An exercise asked to compute the square of the sum of the first `n` natural number. It turns out there is a formula for that: `(n(n + 1) / 2)²`, so I wrote

``````fun squareOfSum(n: Int): Int {
return (n * (n + 1) / 2).toDouble().pow(2).toInt()
}
``````

I found two improvements:

1. Note how we go `toDouble` in order to invoke `Double#pow`, then have to convert back to `Int` with `toInt`. Instead, we could simply multiply the base by itself - this is a classic and recurring optimisation in code dealing with numerical computing. In other languages, we’d have to define `x = n * (n + 1) / 2`, then return `x * x`. In Kotlin, we can use `let`, which passes the receiver object as argument to a lambda and returns the result of the lambda.
2. A nice shorthand applies when a function’s body is a single expression. From the docs: “When a function returns a single expression, the curly braces can be omitted”. In that case, the body is specified after the `=` sign.
``````fun squareOfSum(n: Int): Int = (n * (n + 1) / 2).let { it * it }
``````

## Mutatis mutandis Figure 2. Decoding an integer into a sequence of signals making up a secret handshake based on its binary representation.

The next exercise asked to decipher the binary representation of an integer into a sequence of signals for a secret handshake. I came up with the following code.

``````object HandshakeCalculator {
val reverseList = 0b10000

fun calculateHandshake(number: Int): List<Signal> {
var lst = mutableListOf<Signal>()
Signal.values().forEach {
if (number.and(it.int) == it.int) { lst.add(lst.size, it) }
}
if (number.and(reverseList) == reverseList) {
return lst.reversed()
} else {
return lst
}
}
}
``````

I really like that we can iterate over the values of the `Signal` enum with `Signal.values().forEach`, but I thought the way we alter the signal sequence `lst` could be improved. In fact, turns out we can do without declaring that variable altogether:

1. We can modify the initial `MutableList` with an `apply` block, which lets us succintly call side-effecting methods on the receiver (A.K.A. the context object) and then returns it.
2. We can extract the code for checking whether a bit appears in a `number` into its own function. As a bonus, we can even make that an extension function on the type `Int` 😎
``````object HandshakeCalculator {
val reverseList = 0b10000

fun calculateHandshake(number: Int): List<Signal> =
mutableListOf<Signal>().apply {
Signal.values().forEach {
}
if (number.boolAnd(reverseList)) reverse()
}

private fun Int.boolAnd(bit: Int): Boolean = and(bit) == bit
}
``````
• EDIT: a fellow redditor suggested that a nicer way to build the list is to use `buildList` in place of `mutableListOf<Signal>().apply`. This lets us abstract away from a specific list implementation and omit the generic type, which is inferred based on the `add` operations.

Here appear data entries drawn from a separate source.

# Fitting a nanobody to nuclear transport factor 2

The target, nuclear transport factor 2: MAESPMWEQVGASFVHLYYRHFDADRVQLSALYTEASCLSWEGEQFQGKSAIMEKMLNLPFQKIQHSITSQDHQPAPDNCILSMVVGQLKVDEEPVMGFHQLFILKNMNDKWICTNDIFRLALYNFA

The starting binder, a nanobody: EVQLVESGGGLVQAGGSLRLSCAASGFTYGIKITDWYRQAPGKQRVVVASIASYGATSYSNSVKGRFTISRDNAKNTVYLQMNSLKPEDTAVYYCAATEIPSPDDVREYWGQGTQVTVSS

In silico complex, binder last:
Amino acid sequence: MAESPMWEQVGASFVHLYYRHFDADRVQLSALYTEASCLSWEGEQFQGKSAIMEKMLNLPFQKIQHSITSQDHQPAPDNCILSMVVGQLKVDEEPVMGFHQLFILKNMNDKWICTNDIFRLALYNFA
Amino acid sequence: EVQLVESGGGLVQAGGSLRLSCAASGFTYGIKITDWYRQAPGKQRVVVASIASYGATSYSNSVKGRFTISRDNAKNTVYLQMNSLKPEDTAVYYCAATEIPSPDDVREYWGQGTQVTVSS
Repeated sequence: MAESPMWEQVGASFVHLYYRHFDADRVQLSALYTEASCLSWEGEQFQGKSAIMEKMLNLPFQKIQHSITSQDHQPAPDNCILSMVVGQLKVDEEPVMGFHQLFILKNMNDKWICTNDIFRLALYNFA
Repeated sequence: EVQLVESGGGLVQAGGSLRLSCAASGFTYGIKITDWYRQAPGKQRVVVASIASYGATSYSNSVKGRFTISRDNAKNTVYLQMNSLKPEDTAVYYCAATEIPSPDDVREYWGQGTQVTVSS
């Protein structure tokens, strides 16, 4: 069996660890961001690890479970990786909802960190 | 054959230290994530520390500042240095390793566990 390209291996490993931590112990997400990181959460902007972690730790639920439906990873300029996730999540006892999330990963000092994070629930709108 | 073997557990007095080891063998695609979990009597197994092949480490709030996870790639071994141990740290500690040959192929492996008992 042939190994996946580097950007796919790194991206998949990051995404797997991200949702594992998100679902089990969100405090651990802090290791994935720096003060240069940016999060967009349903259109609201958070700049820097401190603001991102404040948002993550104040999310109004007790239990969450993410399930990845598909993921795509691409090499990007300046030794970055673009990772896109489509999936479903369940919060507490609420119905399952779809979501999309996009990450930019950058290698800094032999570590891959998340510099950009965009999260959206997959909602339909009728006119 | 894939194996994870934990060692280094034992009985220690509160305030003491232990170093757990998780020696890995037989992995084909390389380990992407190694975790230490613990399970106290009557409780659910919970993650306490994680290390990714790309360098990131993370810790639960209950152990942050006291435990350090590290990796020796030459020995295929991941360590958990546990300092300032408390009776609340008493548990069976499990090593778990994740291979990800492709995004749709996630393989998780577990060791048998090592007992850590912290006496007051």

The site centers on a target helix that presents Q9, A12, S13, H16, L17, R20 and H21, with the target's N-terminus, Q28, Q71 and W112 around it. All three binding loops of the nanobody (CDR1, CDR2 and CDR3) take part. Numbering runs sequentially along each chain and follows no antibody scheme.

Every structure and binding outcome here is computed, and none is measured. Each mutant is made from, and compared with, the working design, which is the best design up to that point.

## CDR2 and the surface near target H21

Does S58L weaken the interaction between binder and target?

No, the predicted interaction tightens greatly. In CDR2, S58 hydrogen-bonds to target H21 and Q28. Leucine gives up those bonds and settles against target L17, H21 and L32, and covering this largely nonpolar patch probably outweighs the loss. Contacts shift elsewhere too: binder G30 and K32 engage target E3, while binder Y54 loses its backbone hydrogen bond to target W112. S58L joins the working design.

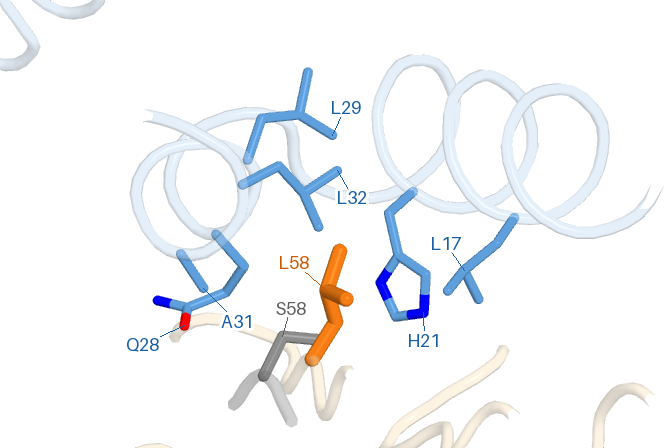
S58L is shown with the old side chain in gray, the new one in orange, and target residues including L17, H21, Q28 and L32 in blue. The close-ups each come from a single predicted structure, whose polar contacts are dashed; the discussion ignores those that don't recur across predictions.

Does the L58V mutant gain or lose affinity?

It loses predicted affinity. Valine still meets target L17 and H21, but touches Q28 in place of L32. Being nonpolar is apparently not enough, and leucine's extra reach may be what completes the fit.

Closer look. If you come from other languages where adding functionality to classes outside our control is frowned upon, then the concept of extension functions might feel like a code smell to you. I think Kotlin’s implementation of this functionality is quite different than you might expect though: as specified in the docs, “Extensions do not actually modify the classes they extend. By defining an extension, you are not inserting new members into a class, only making new functions callable with the dot-notation on variables of this type”. Also, mind that the `private` keyword acts as a visibility modifier that ensures no one outside of the scope where the extension is defined can access that.

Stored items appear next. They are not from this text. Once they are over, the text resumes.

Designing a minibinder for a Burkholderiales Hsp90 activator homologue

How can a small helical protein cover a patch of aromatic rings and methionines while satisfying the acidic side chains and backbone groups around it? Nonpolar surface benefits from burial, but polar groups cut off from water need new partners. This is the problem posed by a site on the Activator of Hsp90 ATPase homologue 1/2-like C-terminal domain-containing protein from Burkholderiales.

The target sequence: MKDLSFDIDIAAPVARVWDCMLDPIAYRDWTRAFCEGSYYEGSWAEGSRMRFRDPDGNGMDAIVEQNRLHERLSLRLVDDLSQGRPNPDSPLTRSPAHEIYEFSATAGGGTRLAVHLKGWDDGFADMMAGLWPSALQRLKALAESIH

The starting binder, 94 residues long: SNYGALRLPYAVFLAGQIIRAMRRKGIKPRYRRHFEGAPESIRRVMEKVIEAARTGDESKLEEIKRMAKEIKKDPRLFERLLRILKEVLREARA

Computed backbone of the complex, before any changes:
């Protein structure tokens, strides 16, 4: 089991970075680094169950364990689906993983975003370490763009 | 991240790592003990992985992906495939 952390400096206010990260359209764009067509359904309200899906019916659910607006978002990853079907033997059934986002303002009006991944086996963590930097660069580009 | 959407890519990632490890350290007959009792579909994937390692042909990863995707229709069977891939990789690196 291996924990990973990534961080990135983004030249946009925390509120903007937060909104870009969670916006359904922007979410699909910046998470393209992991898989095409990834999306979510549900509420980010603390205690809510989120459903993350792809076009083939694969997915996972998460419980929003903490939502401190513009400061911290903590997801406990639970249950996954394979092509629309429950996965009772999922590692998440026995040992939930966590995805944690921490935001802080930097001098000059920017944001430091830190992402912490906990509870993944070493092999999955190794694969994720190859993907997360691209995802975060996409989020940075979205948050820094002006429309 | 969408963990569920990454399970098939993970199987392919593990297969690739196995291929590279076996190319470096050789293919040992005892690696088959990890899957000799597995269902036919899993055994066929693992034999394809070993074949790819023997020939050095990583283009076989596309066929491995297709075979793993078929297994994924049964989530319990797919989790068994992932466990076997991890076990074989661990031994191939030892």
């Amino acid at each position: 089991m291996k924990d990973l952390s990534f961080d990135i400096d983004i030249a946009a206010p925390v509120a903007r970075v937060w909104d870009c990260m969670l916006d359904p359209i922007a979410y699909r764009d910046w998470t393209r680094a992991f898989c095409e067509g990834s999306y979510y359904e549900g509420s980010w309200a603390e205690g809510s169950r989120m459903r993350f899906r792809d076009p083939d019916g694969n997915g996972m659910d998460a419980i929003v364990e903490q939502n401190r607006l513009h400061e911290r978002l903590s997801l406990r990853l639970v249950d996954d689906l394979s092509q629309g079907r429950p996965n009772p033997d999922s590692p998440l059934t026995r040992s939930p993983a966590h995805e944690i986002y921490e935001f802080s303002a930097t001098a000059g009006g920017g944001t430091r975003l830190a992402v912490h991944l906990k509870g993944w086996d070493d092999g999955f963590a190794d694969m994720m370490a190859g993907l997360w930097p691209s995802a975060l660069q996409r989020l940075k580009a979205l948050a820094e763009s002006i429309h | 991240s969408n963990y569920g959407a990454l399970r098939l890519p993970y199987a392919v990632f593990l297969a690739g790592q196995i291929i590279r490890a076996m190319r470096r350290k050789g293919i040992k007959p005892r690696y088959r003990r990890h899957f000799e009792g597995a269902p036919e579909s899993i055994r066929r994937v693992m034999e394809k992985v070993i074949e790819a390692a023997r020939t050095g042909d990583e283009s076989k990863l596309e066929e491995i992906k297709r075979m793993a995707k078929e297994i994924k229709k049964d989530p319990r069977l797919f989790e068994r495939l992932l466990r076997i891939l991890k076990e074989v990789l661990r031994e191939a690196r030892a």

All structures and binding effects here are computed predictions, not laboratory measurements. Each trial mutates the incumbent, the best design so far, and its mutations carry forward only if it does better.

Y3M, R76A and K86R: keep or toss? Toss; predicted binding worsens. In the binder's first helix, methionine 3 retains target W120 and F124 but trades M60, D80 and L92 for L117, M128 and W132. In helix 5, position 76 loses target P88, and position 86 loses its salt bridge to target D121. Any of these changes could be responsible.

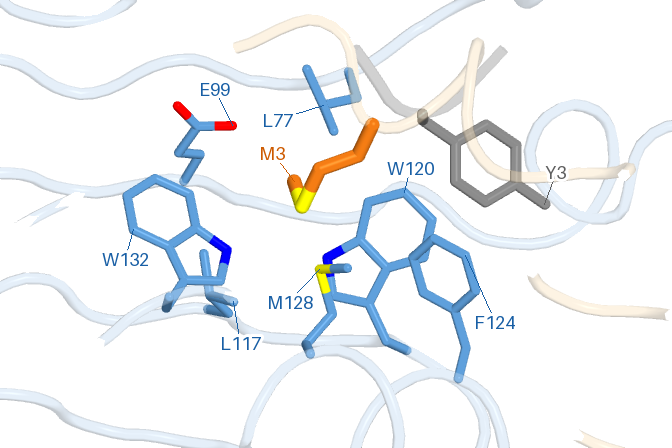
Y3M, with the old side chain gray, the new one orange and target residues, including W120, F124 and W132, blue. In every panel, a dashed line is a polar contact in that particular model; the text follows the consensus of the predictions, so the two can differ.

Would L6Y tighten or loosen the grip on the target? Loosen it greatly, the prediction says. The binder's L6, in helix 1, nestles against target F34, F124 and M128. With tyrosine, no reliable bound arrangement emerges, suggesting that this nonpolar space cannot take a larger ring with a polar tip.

Closer look. Note how we moved from `reversed` to `reverse`. The first returns a new `MutableList`, the latter modifies the list in-place and is more suited for the `apply` approach - once you’re mutating objects, you might as well ermbrace mutability! As a general tip, to determine whether a method / function is mutating the caller / target, pay attention to the returned type in the signature. When `Unit` is returned, you’re likely looking at side-effecting code.

Challenge. Can you rewrite `calculateHandshake` to operate on immutable collections only? 💡 Hint: you could consider filtering through signals.